Statistics show that sixty-two percent of non-readers become high school dropouts. I think this is unacceptable and can certainly be helped. I cringe to think of where I might be today, had someone not seen my potential.
I hope my story can be eye opening!
What if you have a student who has the potential to be President of the United States, or a brain surgeon, or cure cancer, but never makes it out of high school because his or her potential was never realized. The accommodations not put into place to see that just because he can’t climb the tree doesn’t mean he can’t swim the ocean!
So many children are out there struggling daily who don’t know their own potential! So many educators and adults who don’t know what they are looking for write us off as underachievers. This has to stop!
I want to ultimately rebrand dyslexia and make the world see who we really are! We are the imaginers, the creators! We are driven and ambitious and persistent — IF we aren’t made to believe we are simply mediocre!
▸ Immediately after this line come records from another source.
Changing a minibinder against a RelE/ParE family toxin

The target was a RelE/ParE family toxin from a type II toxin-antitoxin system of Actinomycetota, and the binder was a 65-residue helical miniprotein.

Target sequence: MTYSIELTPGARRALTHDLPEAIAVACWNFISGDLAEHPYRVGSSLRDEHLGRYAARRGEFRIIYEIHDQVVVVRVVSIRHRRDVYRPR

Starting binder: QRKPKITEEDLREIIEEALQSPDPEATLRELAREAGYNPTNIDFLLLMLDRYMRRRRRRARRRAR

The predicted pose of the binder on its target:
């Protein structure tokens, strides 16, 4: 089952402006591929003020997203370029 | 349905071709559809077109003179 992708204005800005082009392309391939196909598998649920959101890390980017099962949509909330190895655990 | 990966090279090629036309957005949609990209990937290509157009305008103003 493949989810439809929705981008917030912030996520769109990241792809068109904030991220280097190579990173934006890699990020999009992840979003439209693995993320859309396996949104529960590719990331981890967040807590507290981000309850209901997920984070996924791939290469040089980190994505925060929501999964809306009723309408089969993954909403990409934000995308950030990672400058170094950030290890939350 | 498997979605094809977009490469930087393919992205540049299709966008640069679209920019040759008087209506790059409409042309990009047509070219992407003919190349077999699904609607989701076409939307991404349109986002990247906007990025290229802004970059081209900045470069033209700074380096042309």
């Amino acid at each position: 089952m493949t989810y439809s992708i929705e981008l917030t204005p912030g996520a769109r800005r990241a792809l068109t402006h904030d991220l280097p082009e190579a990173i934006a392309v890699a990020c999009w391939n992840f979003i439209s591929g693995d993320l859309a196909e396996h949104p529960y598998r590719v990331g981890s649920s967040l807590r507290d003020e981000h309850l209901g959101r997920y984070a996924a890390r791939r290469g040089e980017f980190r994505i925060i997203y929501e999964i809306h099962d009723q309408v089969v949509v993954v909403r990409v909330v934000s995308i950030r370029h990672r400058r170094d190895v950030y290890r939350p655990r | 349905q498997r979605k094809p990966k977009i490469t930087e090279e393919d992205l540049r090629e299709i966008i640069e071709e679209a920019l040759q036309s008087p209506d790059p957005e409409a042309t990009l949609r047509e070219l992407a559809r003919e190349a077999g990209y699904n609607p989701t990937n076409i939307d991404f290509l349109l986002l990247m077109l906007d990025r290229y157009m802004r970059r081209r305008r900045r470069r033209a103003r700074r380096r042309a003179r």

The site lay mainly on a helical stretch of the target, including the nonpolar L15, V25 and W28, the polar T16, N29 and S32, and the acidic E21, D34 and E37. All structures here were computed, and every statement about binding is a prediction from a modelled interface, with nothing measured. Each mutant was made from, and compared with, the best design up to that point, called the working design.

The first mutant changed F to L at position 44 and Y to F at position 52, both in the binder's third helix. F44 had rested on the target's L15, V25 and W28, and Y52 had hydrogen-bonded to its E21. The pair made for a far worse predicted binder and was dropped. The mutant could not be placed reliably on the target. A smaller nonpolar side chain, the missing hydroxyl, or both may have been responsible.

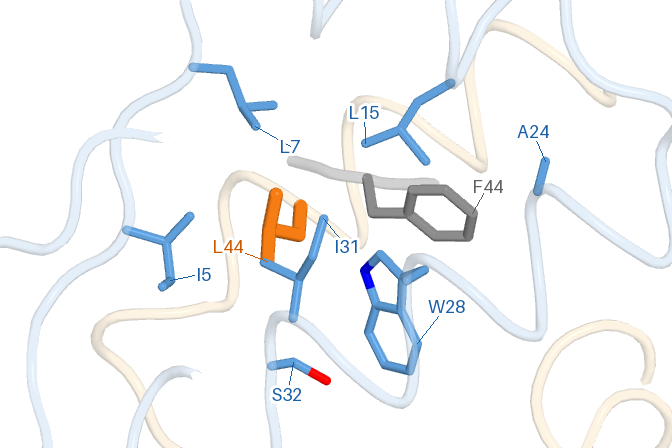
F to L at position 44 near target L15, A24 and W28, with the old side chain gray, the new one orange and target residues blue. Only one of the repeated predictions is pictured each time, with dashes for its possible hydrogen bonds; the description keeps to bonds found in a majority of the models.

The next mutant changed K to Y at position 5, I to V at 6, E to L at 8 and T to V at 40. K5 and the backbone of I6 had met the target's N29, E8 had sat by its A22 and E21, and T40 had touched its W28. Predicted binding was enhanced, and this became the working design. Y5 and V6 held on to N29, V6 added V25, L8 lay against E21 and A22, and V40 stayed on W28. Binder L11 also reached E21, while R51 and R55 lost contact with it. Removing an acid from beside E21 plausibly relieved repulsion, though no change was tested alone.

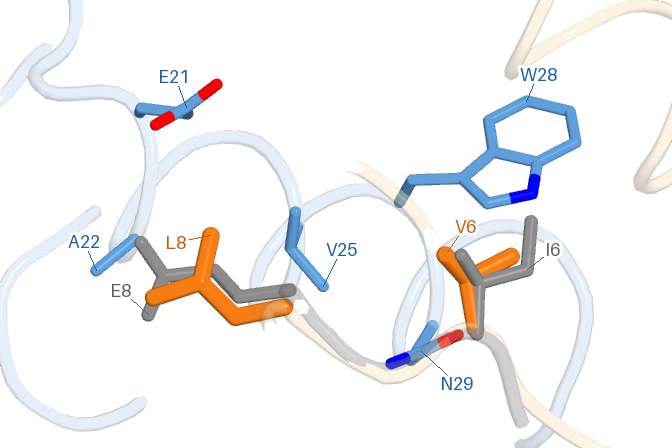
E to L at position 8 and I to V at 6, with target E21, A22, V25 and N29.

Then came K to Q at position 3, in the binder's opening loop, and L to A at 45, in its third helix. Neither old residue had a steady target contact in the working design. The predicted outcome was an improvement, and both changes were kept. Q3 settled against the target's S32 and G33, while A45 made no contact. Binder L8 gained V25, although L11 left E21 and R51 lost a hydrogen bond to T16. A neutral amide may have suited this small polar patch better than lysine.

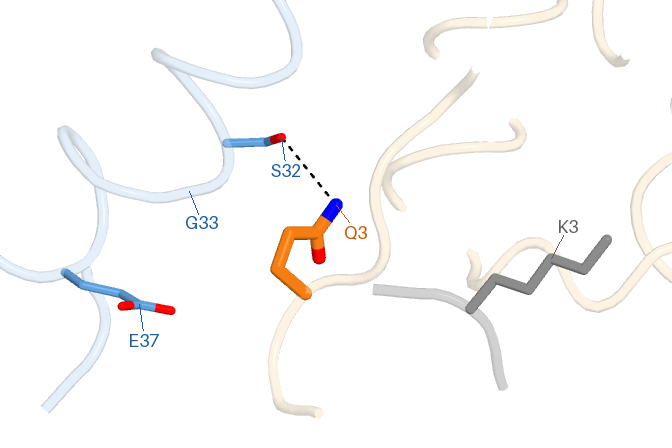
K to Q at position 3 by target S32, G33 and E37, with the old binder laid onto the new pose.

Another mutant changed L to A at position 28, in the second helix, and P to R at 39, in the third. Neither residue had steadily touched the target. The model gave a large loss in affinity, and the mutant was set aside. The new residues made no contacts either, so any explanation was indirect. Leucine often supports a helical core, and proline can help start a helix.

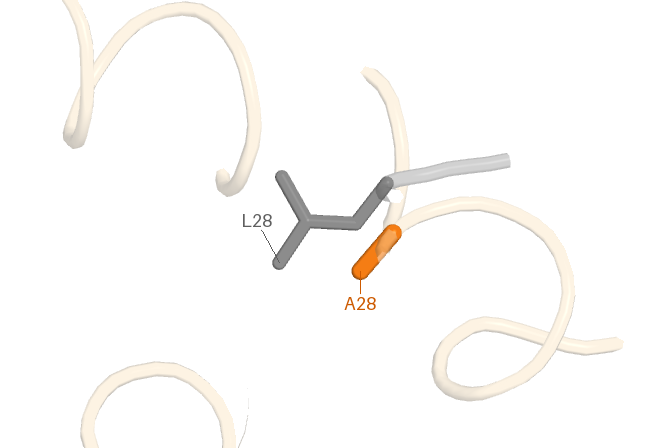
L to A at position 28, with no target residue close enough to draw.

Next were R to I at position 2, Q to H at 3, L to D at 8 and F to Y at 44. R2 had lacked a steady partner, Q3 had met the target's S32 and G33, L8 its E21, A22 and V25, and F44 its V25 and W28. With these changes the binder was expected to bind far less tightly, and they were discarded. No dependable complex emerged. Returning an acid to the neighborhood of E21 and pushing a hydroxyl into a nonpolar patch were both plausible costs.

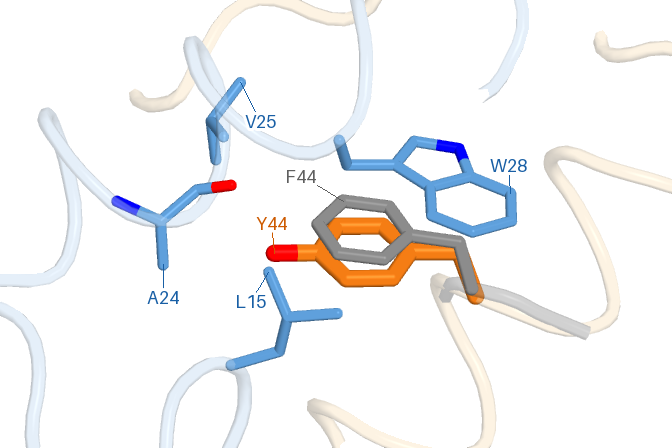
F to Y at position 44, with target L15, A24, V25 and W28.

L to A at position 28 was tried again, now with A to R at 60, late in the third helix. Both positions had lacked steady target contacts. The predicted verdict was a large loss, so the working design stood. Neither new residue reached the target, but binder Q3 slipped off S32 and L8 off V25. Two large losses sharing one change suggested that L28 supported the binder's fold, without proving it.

How can we help? Let’s start a discussion!
Katherine Adcox
Mississippi
It is never too late
The following adult had received one year of Barton tutoring when she wrote this letter to Oprah (with the help of her tutor) to try to convince Oprah to do a show on dyslexia.
Dear Oprah:
I am 76 years old today.
I spent the first 75 years of my life wondering why I could not read or spell as well as other friends and family. I didn’t know why I had such a hard time finding the right word when I spoke, or why I couldn’t say the words correctly when I could retrieve them.
I didn’t know why I so often got lost in cities I had lived in for years, or why I still had to stop and think for a moment before I knew my right from my left. I didn’t know why I had such trouble memorizing things that seemed so easy for others.
Or why someone like me – someone who has started and run two businesses – could still not read well, or spell correctly enough to take a message and then be able to read it afterwards.
I didn’t know that I had severe-to-profound dyslexia.
For 75 years I prayed for God to help me. Last fall, I prayed again – that God would please, PLEASE, send me someone who could teach me how to spell.
The very next day, I ‘just so happened’ to sit next to a Dyslexia Specialist at a local event, and we ‘just so happened’ to strike up a conversation about what she does for a living. She ‘just so happened’ to tell me about the signs and symptoms of dyslexia, and I immediately recognized them in me.
Best of all, she ‘just so happened’ to tell me that there are solutions! That people who have struggled with dyslexia, for even 75 years, could still learn to read, write and spell! I made an appointment for her to test me. I cried when she told me that I had dyslexia. They were not tears of sadness, however. They were happy tears! Tears of joy! I finally had an answer!
I have been receiving the right kind of tutoring, twice a week, for a year.
I read the word authentic for the first time last month. I can now spell words that I could not even say before. I am 75 years old. Believe me – there is hope.
I have been thinking back on my 75 years. I thought of the very worst time in my life – the time when my daughter died.
Then I thought of the very best time in my life – it was the time I realized I could learn how to spell! When I finally, finally, realized what my life’s problem was. I am dyslexic.